# [WHAT TO PRODUCE]
Find the lines below in which the string "adhesin" occurs. Copy each one.

# [RECORDS SUPPLIED]
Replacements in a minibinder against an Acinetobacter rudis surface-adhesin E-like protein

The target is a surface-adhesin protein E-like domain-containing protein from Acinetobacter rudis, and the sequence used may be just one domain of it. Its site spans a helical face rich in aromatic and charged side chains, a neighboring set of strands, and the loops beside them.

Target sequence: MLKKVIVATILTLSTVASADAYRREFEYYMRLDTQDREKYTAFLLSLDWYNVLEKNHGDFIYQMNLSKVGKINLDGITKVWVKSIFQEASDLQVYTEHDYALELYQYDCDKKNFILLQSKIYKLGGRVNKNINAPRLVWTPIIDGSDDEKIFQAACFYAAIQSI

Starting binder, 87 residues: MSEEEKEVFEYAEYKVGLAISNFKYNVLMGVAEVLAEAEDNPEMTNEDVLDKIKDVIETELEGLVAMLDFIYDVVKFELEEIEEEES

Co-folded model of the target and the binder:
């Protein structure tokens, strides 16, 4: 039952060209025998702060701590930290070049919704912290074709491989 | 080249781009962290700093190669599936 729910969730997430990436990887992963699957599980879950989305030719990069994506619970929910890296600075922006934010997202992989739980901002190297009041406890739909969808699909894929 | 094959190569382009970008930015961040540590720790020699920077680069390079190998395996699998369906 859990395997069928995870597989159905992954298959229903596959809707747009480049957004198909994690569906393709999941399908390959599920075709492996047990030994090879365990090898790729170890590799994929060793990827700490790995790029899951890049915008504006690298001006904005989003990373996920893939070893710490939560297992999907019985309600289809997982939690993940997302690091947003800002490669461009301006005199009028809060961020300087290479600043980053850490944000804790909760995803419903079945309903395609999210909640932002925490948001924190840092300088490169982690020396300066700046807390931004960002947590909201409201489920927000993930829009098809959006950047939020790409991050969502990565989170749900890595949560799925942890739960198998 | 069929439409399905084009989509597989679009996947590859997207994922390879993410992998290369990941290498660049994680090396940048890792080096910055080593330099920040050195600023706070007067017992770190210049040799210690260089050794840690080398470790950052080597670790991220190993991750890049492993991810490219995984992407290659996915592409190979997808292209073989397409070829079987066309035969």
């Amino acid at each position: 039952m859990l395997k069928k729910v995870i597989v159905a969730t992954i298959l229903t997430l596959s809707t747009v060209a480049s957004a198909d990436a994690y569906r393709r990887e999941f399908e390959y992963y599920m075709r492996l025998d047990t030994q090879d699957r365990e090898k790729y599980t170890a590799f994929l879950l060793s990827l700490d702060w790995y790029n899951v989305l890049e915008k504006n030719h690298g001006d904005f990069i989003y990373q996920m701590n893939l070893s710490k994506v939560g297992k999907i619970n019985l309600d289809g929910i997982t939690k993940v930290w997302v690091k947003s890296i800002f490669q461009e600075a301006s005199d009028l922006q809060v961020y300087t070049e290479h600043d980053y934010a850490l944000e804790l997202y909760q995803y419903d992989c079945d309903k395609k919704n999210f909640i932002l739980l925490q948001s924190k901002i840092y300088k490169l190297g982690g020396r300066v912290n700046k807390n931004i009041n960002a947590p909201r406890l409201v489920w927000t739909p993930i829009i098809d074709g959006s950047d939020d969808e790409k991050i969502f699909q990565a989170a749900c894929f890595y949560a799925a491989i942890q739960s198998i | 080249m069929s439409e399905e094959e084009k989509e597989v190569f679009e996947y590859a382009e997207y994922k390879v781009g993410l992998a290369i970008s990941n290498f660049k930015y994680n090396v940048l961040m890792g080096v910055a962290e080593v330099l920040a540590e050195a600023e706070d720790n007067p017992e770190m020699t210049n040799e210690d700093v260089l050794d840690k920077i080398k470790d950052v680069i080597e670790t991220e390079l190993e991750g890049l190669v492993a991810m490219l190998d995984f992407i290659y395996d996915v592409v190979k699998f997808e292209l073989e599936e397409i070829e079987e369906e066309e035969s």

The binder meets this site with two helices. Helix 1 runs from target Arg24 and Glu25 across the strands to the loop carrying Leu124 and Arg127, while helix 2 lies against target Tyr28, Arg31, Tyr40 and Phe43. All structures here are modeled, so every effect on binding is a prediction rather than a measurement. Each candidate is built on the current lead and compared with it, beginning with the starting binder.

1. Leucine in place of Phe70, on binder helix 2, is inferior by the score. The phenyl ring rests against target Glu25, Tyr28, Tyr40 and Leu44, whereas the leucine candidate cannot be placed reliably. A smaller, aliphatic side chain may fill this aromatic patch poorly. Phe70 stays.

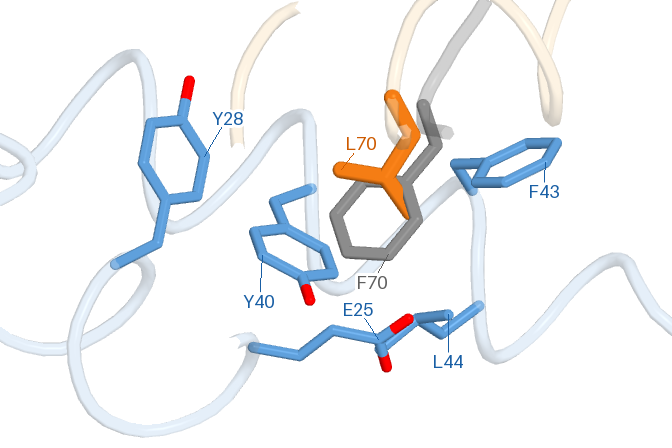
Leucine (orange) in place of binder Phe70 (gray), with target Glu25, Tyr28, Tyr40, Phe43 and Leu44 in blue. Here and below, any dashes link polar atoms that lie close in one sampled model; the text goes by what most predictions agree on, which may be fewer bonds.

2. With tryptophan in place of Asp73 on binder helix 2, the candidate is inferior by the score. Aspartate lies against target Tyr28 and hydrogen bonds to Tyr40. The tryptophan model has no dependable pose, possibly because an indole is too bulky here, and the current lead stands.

# [WORKED SOLUTION]
Replacements in a minibinder against an Acinetobacter rudis surface-adhesin E-like protein
The target is a surface-adhesin protein E-like domain-containing protein from Acinetobacter rudis, and the sequence used may be just one domain of it. Its site spans a helical face rich in aromatic and charged side chains, a neighboring set of strands, and the loops beside them.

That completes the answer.